▶ Task goal: For the data that follows, give the number of lines in which "pair" appears. Add nothing to it.

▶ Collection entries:
=== Begin Enclosure ===
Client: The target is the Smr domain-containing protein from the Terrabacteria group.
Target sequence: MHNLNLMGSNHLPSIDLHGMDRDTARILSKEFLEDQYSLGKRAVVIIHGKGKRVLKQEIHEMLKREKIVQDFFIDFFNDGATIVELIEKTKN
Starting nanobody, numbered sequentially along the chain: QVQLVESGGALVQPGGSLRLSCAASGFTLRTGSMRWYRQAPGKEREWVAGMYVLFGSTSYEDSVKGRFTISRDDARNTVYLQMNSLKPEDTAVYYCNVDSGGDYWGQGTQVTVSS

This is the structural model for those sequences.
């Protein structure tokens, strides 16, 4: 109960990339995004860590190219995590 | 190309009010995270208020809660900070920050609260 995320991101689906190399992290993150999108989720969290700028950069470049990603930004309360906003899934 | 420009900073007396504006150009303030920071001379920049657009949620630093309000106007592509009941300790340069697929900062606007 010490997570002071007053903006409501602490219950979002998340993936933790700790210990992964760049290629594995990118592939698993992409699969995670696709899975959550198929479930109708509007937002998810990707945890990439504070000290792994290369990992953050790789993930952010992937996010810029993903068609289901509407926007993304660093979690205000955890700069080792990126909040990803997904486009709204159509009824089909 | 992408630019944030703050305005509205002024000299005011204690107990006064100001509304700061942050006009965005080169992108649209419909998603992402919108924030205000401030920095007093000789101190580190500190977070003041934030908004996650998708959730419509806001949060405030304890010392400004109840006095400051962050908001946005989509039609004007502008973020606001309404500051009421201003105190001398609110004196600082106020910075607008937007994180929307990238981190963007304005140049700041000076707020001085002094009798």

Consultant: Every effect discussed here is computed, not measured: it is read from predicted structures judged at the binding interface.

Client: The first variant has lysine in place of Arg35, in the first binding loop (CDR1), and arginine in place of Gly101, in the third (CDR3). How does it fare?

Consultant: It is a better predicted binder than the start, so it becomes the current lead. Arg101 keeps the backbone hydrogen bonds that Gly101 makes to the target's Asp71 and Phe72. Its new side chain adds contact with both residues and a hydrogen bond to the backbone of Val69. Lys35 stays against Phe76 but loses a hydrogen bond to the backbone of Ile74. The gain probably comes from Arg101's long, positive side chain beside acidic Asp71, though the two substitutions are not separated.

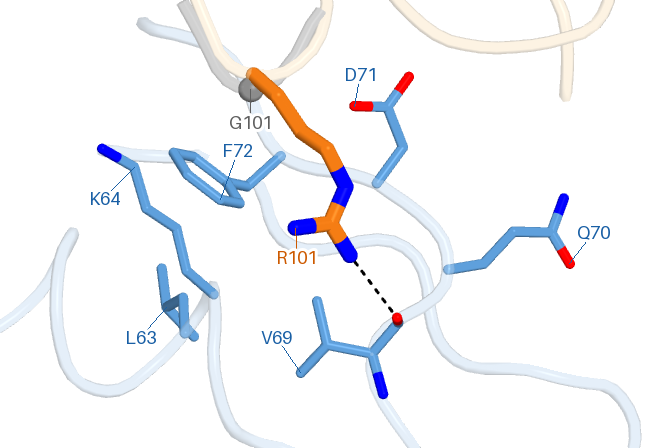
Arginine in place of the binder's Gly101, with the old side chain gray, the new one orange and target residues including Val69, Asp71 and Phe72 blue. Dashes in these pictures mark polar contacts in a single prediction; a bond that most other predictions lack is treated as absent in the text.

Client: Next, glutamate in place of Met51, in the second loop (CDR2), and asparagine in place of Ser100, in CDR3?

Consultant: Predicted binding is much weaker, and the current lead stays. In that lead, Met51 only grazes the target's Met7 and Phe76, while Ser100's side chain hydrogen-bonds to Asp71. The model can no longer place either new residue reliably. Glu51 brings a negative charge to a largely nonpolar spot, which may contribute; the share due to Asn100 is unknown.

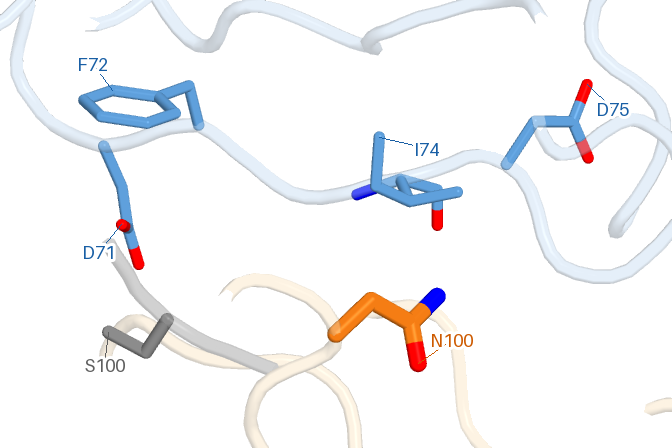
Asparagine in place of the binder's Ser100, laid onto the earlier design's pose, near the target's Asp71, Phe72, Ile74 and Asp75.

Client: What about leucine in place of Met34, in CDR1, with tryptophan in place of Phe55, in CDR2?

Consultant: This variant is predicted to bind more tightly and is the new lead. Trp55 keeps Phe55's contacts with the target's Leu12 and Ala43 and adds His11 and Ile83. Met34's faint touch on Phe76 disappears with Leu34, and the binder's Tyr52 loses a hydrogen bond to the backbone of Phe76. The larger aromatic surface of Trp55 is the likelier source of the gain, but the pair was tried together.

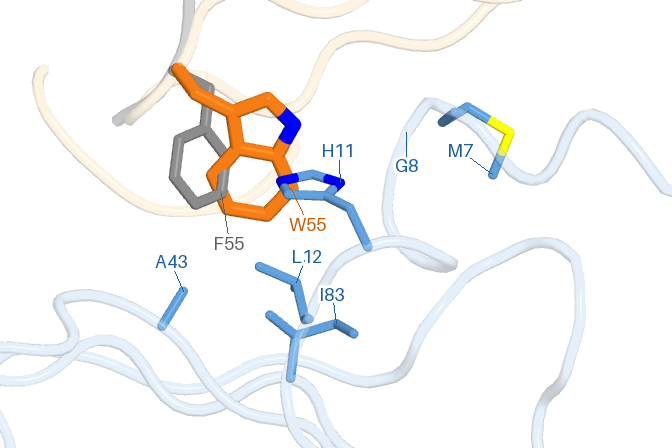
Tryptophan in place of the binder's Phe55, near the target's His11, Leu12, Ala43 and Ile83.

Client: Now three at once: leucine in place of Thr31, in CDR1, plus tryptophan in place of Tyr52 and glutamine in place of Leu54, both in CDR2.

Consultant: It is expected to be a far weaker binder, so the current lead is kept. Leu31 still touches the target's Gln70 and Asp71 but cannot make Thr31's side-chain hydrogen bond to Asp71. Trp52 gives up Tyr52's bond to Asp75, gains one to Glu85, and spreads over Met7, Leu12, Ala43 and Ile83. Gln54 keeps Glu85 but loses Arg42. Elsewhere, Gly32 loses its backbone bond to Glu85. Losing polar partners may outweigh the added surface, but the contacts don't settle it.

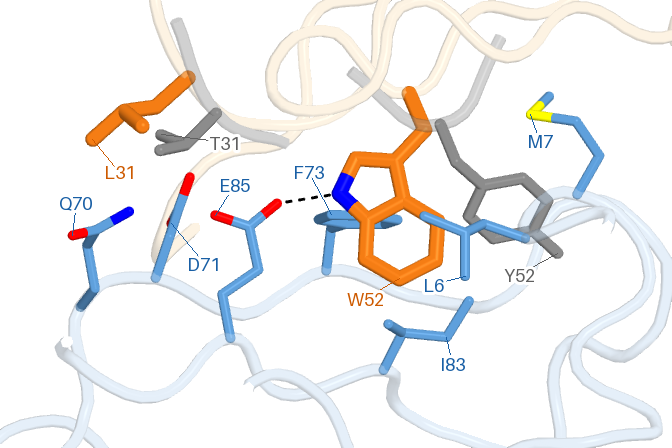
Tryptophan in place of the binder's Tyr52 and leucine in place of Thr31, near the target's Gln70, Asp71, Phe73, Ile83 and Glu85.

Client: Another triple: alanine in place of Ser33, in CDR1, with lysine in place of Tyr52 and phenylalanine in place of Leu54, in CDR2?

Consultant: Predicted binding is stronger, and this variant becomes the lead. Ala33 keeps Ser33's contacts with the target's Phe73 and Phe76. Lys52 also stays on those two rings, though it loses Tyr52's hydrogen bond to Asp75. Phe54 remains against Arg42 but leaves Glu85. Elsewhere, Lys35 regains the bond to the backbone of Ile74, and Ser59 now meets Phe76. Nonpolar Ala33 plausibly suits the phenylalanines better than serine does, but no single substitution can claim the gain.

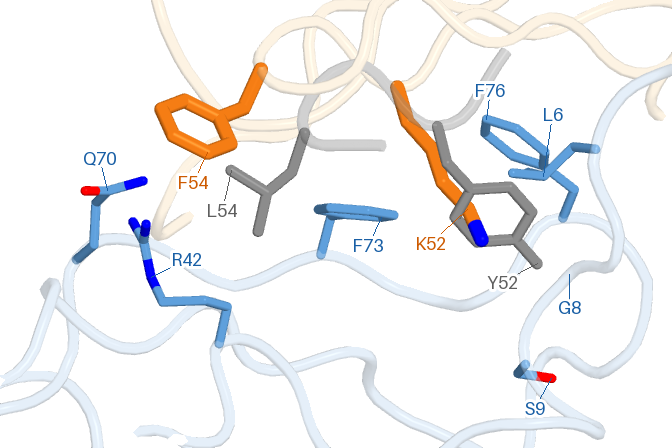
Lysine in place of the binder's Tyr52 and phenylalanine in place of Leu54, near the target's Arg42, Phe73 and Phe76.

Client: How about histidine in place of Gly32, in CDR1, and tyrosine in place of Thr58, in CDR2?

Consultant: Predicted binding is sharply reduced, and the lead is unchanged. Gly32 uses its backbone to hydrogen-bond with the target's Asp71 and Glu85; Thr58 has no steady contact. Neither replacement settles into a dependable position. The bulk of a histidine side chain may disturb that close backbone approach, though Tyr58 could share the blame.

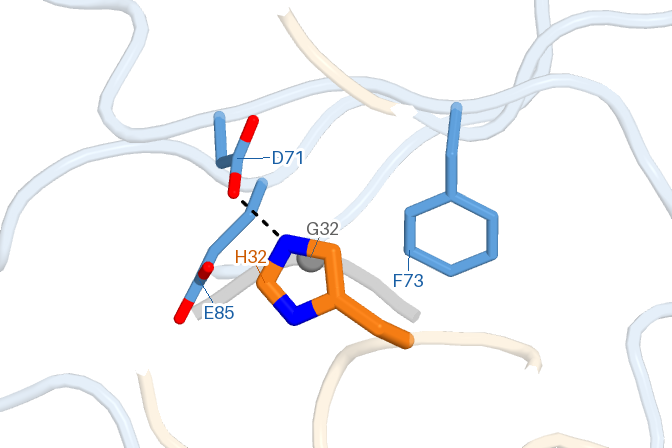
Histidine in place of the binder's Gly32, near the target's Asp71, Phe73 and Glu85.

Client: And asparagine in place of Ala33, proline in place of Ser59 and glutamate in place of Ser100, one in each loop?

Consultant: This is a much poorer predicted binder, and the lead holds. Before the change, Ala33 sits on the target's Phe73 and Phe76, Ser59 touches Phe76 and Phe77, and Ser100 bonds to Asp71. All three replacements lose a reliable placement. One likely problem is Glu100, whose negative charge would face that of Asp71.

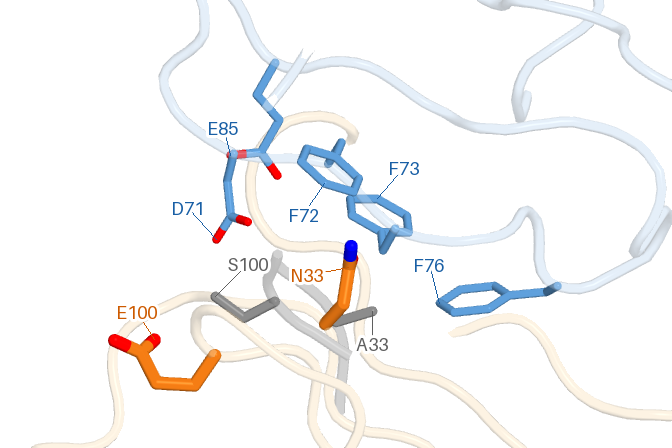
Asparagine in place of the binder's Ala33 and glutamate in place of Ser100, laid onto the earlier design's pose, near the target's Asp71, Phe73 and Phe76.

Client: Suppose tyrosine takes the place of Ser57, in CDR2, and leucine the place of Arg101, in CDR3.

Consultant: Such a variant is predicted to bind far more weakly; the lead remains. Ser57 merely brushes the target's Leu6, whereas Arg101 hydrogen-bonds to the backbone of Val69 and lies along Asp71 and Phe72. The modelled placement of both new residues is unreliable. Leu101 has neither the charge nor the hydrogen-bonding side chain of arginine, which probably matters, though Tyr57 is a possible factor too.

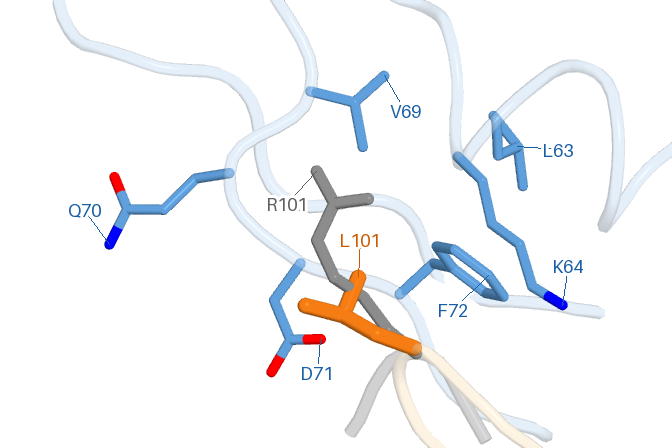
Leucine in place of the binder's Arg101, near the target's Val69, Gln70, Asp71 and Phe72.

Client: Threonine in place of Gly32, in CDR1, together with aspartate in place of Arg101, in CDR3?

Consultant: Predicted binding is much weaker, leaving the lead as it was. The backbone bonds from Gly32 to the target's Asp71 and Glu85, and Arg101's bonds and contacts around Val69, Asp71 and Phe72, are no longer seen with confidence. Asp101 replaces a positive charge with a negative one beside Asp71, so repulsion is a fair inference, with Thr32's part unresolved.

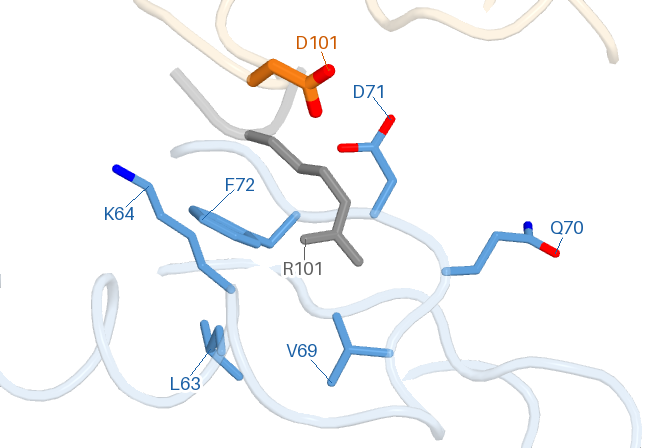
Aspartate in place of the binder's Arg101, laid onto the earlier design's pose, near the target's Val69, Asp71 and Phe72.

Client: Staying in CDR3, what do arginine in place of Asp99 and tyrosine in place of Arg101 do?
=== End Enclosure ===
=== Begin Enclosure ===
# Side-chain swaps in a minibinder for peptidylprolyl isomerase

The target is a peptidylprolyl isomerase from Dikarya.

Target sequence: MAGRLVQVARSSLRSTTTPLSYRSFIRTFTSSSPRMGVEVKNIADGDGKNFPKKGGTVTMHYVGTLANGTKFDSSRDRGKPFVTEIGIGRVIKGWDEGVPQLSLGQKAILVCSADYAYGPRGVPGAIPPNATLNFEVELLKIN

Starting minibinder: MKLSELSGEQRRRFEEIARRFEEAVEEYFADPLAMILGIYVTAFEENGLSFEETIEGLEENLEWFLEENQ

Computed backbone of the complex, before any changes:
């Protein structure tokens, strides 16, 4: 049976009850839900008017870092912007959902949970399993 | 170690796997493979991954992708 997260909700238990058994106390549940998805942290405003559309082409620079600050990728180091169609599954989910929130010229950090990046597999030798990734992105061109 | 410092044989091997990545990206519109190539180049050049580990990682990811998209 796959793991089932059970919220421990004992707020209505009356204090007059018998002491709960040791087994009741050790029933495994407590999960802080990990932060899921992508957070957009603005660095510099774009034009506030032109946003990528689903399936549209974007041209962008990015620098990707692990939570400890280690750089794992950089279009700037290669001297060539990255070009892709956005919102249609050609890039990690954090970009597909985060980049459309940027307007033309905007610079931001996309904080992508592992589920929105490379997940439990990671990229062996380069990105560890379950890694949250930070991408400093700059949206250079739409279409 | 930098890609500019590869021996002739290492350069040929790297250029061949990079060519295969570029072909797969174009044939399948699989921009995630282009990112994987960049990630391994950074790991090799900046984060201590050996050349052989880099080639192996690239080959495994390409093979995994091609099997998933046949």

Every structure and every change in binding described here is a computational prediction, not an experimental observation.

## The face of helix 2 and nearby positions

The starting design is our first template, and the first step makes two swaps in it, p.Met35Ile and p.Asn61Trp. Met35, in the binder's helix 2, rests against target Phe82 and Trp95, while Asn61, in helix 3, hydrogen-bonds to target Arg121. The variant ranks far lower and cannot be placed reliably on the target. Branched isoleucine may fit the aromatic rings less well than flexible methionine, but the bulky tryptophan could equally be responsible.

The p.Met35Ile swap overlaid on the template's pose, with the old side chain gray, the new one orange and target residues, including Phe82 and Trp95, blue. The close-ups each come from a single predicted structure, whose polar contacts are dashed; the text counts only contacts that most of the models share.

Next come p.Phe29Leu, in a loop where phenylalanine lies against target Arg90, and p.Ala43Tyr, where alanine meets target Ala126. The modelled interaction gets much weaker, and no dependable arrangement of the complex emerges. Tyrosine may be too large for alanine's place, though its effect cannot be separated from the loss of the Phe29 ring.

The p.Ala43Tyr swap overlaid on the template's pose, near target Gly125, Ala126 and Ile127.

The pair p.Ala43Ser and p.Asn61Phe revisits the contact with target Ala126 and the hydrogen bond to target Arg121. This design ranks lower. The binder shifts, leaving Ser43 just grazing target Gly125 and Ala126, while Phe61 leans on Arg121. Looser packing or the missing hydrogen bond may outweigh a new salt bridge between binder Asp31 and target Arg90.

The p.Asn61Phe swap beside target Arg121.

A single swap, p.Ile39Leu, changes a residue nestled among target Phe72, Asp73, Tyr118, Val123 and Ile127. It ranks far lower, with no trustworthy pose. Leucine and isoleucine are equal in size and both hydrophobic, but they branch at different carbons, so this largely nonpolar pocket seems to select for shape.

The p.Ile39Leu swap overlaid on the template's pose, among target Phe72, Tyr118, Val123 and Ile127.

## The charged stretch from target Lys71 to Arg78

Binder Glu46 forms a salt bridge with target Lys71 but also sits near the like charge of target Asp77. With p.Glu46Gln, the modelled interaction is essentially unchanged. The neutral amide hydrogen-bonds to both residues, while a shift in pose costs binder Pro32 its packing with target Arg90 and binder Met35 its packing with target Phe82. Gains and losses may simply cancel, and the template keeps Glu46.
=== End Enclosure ===
=== Begin Enclosure ===
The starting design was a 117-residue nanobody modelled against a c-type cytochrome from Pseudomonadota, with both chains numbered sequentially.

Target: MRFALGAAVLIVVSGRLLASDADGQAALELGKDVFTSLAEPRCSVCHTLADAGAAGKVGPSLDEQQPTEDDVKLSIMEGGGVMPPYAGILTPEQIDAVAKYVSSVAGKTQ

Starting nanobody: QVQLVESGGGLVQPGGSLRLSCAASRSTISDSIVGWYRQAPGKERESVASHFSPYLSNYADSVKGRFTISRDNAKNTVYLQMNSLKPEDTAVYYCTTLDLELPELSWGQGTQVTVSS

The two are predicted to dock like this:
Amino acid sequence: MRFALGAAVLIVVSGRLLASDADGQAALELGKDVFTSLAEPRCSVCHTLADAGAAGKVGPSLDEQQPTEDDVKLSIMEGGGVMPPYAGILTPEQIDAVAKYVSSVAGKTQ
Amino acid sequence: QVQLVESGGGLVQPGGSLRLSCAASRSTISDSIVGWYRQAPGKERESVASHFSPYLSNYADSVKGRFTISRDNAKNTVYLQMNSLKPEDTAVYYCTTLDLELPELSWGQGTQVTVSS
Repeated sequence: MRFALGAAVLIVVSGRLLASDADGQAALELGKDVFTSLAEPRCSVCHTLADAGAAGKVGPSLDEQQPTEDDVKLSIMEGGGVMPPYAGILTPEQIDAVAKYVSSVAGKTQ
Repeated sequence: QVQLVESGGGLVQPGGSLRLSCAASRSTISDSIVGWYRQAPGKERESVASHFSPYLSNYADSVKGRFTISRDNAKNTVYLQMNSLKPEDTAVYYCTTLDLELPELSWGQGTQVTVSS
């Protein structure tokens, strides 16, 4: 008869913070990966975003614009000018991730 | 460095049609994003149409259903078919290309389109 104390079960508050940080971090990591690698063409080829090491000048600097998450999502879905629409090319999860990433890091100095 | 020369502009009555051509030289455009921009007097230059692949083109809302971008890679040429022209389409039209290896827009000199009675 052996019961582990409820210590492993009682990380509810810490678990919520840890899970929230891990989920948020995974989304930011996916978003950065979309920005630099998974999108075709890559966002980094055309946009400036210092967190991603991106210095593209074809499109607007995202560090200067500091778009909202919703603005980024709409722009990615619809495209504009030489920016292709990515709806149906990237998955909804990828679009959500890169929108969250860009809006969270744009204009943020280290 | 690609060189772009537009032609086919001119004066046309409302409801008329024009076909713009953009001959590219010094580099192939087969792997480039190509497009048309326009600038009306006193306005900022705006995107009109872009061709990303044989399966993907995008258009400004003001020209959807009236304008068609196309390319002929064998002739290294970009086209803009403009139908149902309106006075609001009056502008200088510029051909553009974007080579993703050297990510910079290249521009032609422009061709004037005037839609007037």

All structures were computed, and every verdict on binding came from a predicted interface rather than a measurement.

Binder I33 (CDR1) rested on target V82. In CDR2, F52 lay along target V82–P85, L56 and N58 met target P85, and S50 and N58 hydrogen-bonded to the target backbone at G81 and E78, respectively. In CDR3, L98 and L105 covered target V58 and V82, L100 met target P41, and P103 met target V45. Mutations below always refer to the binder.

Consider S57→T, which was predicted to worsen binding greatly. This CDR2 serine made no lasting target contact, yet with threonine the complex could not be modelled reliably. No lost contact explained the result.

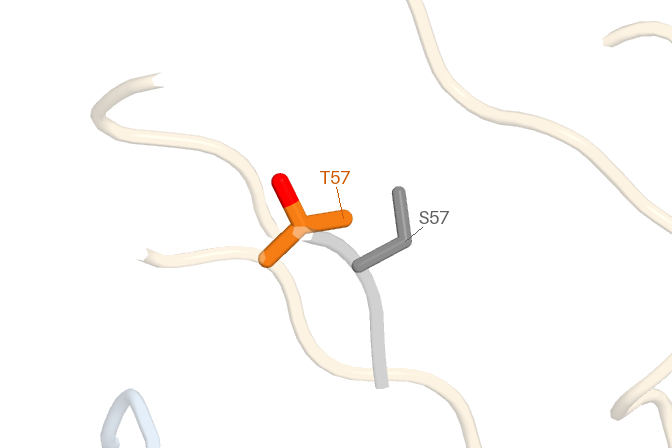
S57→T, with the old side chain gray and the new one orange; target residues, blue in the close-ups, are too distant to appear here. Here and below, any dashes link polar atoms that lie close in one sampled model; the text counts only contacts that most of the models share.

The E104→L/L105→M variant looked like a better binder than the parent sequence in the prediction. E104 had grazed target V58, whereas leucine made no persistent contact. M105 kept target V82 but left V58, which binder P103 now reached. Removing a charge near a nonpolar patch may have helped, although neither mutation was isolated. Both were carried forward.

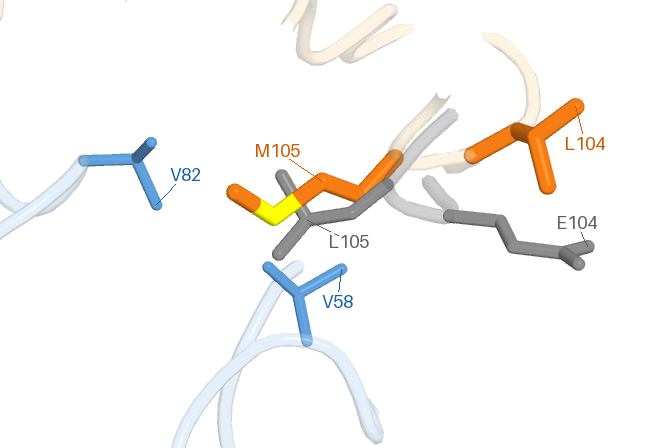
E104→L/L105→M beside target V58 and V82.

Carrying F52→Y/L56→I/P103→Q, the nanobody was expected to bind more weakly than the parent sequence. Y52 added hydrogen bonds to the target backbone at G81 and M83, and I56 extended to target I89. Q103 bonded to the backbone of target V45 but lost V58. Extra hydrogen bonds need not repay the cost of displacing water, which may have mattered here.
=== End Enclosure ===
▶ Answer box: 2